## EXCERPTED DATA

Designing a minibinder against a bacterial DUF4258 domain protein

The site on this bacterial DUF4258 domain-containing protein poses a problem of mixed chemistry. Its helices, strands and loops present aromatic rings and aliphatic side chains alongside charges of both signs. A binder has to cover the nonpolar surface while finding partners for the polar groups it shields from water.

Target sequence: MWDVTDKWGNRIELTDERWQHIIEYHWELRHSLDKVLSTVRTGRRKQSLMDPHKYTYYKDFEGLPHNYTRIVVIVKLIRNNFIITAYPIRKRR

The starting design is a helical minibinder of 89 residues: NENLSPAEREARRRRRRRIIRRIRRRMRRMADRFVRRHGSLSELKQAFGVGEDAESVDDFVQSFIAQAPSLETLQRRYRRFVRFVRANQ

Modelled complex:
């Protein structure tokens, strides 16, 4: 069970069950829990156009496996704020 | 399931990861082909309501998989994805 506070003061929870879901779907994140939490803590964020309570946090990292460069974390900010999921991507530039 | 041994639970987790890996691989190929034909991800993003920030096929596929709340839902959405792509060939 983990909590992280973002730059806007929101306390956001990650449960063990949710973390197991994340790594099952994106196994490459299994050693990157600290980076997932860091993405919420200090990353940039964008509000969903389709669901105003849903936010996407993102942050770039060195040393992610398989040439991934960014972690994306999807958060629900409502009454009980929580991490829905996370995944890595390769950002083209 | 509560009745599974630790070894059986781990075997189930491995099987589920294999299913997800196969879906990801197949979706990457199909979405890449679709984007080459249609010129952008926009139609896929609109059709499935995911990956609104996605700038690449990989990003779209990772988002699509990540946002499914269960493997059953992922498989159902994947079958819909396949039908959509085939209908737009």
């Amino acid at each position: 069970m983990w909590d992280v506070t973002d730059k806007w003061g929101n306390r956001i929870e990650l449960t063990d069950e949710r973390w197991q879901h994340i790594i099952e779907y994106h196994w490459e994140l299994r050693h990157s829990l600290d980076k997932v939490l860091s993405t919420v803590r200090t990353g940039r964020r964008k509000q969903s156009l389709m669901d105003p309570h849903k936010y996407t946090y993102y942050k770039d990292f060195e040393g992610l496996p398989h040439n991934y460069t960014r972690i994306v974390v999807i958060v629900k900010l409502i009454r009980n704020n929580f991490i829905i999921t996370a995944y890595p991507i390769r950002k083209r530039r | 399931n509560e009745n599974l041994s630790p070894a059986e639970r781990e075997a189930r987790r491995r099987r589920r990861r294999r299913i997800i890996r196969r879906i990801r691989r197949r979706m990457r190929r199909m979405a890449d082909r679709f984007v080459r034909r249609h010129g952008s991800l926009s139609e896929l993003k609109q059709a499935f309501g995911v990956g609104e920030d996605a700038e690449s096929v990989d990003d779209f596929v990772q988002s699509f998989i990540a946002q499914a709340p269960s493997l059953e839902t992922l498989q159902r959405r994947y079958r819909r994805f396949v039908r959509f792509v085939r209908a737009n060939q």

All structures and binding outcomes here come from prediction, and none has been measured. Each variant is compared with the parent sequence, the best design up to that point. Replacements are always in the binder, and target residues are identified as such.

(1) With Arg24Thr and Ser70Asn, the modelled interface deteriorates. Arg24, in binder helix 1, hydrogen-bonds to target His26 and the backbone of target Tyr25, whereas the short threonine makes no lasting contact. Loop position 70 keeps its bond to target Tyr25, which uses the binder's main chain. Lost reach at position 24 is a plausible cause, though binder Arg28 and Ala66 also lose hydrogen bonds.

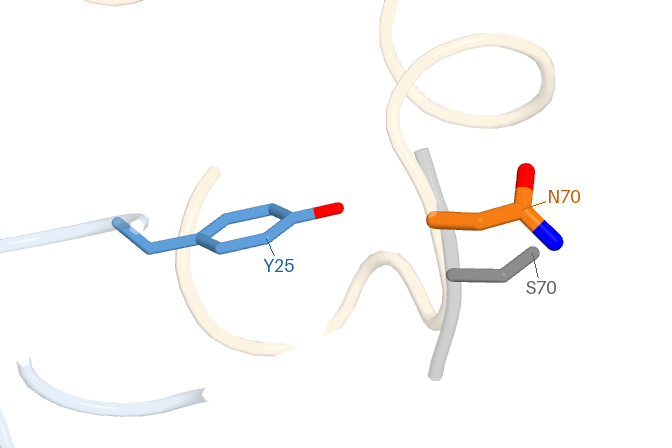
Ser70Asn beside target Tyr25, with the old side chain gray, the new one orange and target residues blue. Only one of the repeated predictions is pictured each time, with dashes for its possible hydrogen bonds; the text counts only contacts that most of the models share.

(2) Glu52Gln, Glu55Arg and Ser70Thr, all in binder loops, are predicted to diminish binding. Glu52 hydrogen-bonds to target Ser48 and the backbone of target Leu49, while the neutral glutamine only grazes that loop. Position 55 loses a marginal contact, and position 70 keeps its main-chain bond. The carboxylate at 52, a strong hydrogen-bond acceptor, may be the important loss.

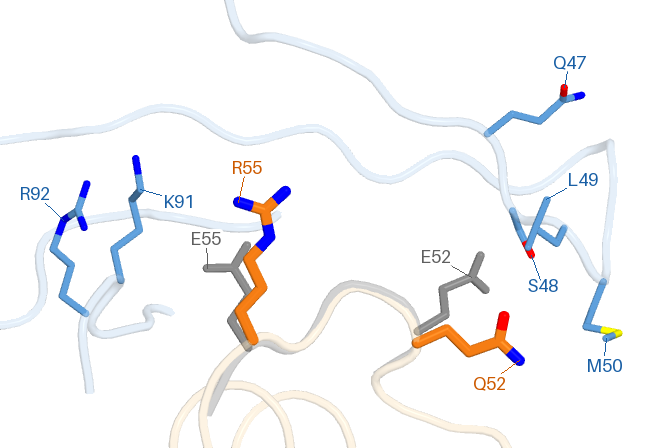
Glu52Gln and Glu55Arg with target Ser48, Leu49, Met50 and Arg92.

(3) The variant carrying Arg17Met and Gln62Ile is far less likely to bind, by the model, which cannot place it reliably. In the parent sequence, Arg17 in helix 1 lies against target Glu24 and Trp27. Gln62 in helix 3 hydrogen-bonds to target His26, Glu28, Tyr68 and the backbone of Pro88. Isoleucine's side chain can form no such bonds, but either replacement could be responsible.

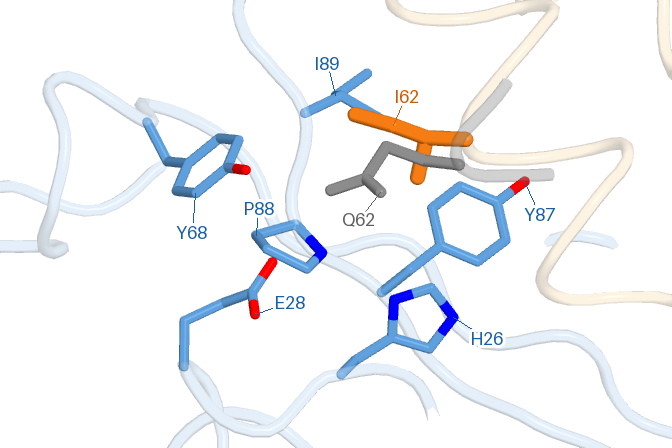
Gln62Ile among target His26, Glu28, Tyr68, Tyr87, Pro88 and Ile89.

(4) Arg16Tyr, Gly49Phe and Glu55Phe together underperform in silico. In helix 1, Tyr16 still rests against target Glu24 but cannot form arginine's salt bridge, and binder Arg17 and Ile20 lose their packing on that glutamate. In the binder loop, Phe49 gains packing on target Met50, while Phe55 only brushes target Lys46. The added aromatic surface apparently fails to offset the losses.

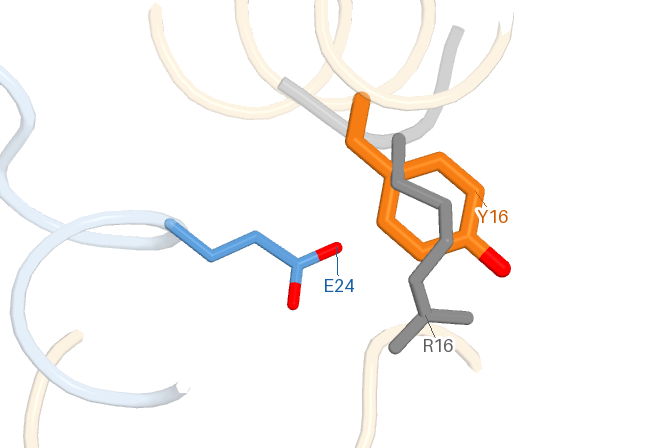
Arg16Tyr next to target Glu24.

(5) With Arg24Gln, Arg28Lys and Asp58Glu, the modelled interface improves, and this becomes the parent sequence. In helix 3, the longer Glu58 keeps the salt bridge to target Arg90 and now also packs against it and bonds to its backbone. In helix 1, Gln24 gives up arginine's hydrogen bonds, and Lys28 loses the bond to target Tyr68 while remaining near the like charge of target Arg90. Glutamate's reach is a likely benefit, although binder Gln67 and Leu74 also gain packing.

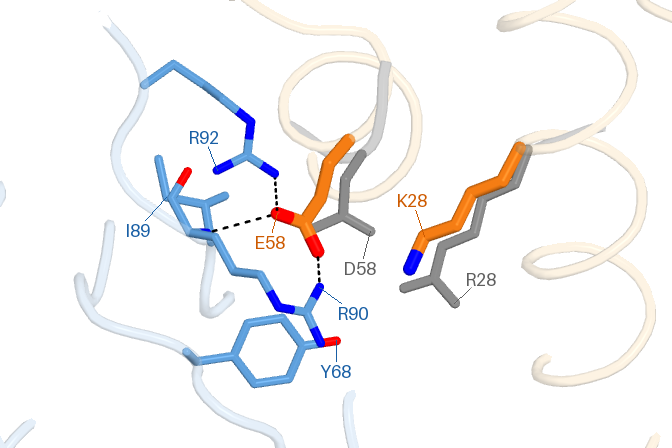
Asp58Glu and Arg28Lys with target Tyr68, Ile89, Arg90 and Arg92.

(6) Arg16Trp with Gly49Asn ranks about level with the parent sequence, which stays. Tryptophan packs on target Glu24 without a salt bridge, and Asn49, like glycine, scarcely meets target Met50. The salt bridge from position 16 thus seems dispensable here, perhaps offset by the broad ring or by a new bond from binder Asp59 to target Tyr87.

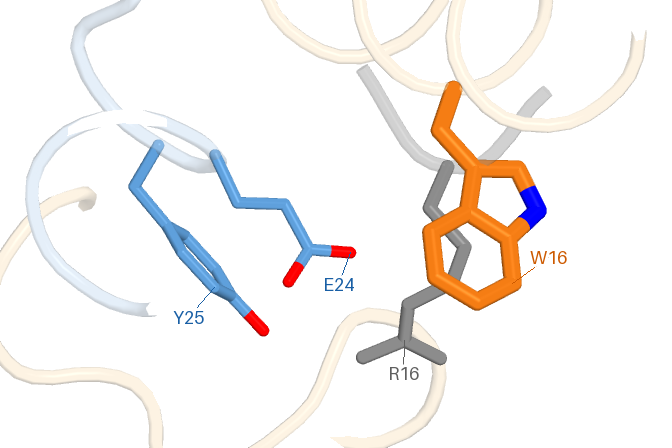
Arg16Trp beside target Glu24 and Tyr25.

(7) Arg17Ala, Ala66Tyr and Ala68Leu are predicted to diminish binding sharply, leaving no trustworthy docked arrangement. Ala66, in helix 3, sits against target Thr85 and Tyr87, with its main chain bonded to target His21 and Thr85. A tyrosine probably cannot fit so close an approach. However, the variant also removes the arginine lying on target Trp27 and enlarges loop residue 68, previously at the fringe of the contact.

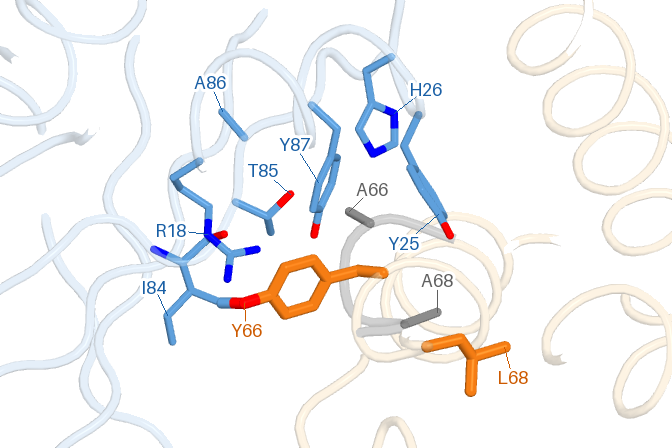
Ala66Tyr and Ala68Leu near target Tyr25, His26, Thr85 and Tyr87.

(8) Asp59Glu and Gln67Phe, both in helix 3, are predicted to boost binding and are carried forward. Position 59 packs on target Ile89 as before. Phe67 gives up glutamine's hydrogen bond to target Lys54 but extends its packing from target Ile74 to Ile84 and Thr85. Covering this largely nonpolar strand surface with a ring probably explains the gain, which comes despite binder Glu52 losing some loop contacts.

## EXERCISE DESCRIPTION
Report the number of lines in the records that include the string "variant", and write no other words.

## SOLUTION
3